One key House Republican, Assistant Minority Leader Trent Lott (R-Miss.), said that his party would repudiate the President's program for fiscal 1987 and come up with one of its own. Democratic leaders, meanwhile, said they would stage nationwide hearings on the budget next week in an attempt to discredit it.
But Senate Majority Leader Bob Dole (R-Kan.), anticipating the annual ritual of public congressional anguish over the budget, said he expects several weeks to pass before Congress gets down to the serious business of rewriting a workable budget for next year.
"I think we ought to have the rain dances for a while and let all the people howl and scream," he told reporters. "Nobody makes any sense right now."
Testifying before the House Appropriations Committee, Treasury Secretary James A. Baker III and Budget Director James C. Miller III sought to minimize the political confrontation by presenting the proposed cuts in domestic programs as "only $23 billion," an amount Baker said is equivalent to 5% of all domestic spending.
The rest of the proposed deficit reductions, they explained, would come from added revenues from sales of federal assets and from proposed user fees, reduced interest on the total debt, and a small cutback in defense.
But committee Democrats indicated that they would have none of that. In a series of prepared statements, Reps. Edward P. Boland (D-Mass.), William H. Natcher (D-Ky.), Joseph P. Addabbo (D-N.Y.) and David R. Obey (D-Wis.) accused the Administration of drastic cuts in public housing, health research, health insurance and a host of other programs their various Appropriations subcommittees oversee.
By citing proposed budget authority, rather than the actual spending outlays in the budget, they calculated that defense spending would increase 12% to 13%, rather than the more modest amount the Administration claims. Miller explained that defense spending, measured by outlays, would expand 6.2%, or 3% in "real" terms after inflation--the Administration's current growth target.
Obey, chairman of the Appropriations subcommittee through which foreign aid outlays must pass, denounced as an "outrage" plans to increase that category 16%.
"If you think there's a snowball's chance in hell of my committee approving that, you're crazy," he said. "You won't get more than 20% support for this in the whole House when you are savaging what is going on in our own districts."

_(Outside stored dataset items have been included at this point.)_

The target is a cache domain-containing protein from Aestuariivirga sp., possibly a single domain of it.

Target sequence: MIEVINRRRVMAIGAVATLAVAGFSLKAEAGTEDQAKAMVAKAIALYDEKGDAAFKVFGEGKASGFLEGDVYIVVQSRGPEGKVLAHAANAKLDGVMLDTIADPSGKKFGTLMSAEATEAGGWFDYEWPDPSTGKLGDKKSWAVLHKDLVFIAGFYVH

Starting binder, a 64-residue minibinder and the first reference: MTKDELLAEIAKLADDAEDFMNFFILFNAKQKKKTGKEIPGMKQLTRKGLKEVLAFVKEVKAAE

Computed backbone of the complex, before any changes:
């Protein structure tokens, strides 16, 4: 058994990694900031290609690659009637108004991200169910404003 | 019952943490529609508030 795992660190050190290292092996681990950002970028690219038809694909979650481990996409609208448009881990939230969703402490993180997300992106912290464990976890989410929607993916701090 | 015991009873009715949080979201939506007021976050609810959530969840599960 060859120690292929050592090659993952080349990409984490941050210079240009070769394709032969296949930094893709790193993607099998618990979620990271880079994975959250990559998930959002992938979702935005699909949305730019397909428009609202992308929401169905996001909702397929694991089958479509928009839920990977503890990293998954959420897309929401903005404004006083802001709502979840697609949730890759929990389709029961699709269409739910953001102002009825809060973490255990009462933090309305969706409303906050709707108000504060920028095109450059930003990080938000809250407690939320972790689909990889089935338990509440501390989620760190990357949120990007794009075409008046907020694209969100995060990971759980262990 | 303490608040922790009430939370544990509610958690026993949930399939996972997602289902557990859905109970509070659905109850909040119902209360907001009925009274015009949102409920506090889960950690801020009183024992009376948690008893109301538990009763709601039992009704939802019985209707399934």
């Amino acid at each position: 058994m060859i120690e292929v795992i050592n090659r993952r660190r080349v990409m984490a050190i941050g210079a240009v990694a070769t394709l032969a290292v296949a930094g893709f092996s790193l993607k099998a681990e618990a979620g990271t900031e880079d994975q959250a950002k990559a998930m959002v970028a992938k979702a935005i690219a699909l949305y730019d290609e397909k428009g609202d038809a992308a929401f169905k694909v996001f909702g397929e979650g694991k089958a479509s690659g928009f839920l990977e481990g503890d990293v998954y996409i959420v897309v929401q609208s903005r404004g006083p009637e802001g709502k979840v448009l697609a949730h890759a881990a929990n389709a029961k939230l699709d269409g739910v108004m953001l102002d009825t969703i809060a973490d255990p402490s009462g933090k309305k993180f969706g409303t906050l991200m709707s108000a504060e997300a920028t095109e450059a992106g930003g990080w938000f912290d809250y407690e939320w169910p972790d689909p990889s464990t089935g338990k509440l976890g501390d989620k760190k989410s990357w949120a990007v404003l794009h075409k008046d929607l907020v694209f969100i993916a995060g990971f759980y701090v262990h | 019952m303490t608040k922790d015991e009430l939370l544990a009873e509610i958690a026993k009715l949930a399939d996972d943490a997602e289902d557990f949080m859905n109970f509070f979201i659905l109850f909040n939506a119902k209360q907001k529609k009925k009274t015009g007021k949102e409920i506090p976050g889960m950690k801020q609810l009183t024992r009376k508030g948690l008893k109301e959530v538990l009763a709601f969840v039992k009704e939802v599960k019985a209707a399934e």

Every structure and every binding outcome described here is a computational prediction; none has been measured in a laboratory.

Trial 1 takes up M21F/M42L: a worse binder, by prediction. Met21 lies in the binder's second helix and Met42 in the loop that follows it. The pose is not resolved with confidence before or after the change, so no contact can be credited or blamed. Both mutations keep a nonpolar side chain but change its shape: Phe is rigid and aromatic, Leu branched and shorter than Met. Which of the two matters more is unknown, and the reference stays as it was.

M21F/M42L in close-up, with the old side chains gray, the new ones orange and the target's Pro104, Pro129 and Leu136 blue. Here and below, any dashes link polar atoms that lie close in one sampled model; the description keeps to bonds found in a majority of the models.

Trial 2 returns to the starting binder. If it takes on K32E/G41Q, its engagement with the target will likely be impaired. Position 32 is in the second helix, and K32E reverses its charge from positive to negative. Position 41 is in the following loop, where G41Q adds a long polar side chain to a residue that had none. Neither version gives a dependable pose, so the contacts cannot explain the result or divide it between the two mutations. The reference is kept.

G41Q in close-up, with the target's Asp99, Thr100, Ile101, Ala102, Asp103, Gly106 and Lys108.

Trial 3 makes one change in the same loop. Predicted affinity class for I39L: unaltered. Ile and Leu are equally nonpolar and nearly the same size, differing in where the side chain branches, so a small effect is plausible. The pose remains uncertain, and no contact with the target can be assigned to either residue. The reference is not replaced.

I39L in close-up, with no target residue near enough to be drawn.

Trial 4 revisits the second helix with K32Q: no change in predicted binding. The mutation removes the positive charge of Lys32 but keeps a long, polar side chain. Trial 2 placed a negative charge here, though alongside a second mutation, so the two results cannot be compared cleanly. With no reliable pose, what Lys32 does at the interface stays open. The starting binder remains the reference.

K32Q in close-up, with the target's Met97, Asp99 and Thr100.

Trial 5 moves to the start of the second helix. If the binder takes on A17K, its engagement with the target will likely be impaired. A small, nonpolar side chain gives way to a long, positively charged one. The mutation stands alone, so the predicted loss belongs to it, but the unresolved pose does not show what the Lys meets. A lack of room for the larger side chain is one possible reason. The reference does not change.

In his defense of the budget, Baker explained that the alternatives to the proposed program cuts are the automatic cuts mandated by the Gramm-Rudman deficit-reduction law, "or else higher taxes, cuts in defense or take a hit out of Social Security."

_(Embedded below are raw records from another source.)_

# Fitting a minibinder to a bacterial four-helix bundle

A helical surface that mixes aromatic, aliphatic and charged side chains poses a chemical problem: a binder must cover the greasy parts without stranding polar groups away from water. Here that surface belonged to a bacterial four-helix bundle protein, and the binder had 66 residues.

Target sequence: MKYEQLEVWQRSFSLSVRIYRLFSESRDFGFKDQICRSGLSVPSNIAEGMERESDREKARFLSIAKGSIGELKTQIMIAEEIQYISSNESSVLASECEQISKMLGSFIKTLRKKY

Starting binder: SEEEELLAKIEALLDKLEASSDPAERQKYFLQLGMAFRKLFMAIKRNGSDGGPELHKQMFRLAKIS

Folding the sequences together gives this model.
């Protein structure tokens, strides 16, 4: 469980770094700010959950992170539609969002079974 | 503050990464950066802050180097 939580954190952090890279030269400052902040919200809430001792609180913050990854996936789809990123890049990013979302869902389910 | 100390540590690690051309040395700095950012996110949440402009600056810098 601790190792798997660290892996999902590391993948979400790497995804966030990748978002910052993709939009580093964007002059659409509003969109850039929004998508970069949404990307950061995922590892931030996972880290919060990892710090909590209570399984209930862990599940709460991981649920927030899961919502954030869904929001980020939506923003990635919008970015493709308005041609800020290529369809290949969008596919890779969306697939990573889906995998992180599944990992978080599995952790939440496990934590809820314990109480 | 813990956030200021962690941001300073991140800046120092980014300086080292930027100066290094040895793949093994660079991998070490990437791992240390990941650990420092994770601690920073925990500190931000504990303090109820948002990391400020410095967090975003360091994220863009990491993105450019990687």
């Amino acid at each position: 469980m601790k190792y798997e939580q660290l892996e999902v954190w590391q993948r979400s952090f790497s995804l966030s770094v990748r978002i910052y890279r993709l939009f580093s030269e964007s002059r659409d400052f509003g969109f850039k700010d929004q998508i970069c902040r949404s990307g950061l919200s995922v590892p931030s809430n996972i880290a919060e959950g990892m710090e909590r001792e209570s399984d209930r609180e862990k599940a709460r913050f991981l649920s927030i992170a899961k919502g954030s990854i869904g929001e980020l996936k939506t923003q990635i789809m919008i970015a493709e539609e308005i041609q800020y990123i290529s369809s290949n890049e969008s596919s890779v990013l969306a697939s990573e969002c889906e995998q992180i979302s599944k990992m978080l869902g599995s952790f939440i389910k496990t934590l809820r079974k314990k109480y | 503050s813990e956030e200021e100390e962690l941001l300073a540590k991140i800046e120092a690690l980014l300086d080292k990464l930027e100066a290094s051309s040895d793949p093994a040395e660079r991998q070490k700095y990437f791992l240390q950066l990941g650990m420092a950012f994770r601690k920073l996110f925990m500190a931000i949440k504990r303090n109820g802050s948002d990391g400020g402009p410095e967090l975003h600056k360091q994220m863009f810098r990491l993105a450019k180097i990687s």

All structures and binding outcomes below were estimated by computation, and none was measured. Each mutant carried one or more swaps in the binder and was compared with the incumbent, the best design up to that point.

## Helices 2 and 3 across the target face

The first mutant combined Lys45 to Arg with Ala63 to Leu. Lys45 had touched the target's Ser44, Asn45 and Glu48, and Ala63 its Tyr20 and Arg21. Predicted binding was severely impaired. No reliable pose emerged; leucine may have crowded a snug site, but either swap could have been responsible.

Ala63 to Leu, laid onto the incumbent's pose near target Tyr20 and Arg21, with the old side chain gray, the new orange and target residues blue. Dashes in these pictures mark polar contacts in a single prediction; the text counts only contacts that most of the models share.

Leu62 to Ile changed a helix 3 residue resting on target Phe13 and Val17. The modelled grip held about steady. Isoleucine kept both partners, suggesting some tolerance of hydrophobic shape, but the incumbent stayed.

"You would make a mistake to say we can't cut spending further," Baker said, noting that at 6% of gross national product defense spending today is "lower than any peace-time year during the presidencies of John F. Kennedy or Lyndon B. Johnson."
Reagan Signs Message
Reagan, meanwhile, as he signed his annual economic message Thursday, told congressional leaders: "Gramm-Rudman-Hollings will be used as a shovel to dig us out of the results of deficit spending. But we will not allow it to be used as a cannon pointed on our real and legitimate defense needs."

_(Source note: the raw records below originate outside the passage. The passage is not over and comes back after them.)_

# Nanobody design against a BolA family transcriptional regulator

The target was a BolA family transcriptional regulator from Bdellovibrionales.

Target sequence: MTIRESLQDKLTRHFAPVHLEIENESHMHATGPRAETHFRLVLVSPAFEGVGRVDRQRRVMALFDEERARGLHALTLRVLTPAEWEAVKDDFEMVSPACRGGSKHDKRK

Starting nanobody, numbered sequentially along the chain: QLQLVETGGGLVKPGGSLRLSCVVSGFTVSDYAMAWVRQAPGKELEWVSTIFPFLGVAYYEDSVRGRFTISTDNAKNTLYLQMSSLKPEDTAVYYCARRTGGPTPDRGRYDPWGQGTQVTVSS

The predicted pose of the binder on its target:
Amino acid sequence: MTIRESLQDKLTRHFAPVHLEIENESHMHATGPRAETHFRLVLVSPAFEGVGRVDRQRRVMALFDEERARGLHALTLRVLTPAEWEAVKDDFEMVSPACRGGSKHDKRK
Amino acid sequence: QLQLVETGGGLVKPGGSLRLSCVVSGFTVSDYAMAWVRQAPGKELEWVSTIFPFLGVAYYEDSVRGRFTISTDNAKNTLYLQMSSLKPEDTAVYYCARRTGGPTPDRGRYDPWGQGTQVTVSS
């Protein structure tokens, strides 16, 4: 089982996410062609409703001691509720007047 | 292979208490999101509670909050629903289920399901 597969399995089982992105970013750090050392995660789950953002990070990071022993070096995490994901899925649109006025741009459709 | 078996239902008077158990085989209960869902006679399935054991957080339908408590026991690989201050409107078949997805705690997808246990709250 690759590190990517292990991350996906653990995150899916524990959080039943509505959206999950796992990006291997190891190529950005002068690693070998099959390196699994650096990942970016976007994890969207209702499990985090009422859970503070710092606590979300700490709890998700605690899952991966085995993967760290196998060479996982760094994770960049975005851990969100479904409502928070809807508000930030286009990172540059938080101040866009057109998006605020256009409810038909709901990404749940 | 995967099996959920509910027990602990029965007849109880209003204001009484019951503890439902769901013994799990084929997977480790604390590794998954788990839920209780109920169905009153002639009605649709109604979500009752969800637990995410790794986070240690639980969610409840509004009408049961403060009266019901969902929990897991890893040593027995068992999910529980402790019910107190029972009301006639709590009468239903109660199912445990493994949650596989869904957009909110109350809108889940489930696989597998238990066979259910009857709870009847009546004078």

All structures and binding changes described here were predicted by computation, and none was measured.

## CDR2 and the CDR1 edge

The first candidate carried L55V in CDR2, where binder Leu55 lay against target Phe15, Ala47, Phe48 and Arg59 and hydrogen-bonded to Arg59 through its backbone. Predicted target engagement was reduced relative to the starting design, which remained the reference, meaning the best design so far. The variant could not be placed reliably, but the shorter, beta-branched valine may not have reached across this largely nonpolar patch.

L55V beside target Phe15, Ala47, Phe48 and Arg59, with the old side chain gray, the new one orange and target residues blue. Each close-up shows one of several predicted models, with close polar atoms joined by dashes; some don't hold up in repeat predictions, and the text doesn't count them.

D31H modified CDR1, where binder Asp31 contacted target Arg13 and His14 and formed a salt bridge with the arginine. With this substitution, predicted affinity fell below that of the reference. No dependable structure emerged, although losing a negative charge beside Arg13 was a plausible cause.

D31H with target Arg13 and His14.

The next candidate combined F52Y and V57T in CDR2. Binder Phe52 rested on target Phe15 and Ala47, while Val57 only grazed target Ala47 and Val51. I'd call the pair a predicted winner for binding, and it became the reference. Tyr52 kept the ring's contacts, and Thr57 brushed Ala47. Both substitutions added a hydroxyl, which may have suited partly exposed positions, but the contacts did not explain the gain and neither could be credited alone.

During a brief ceremony, Reagan called the document "a blueprint" that builds on the themes he set forth in his State of the Union address Tuesday night.
Reagan's message is basically an exhaustive wish list that covers both domestic and foreign policy concerns. It includes dozens of initiatives, such as a youth subminimum wage and tuition tax credits, that the Administration has proposed in the past but has been unable to get passed in Congress.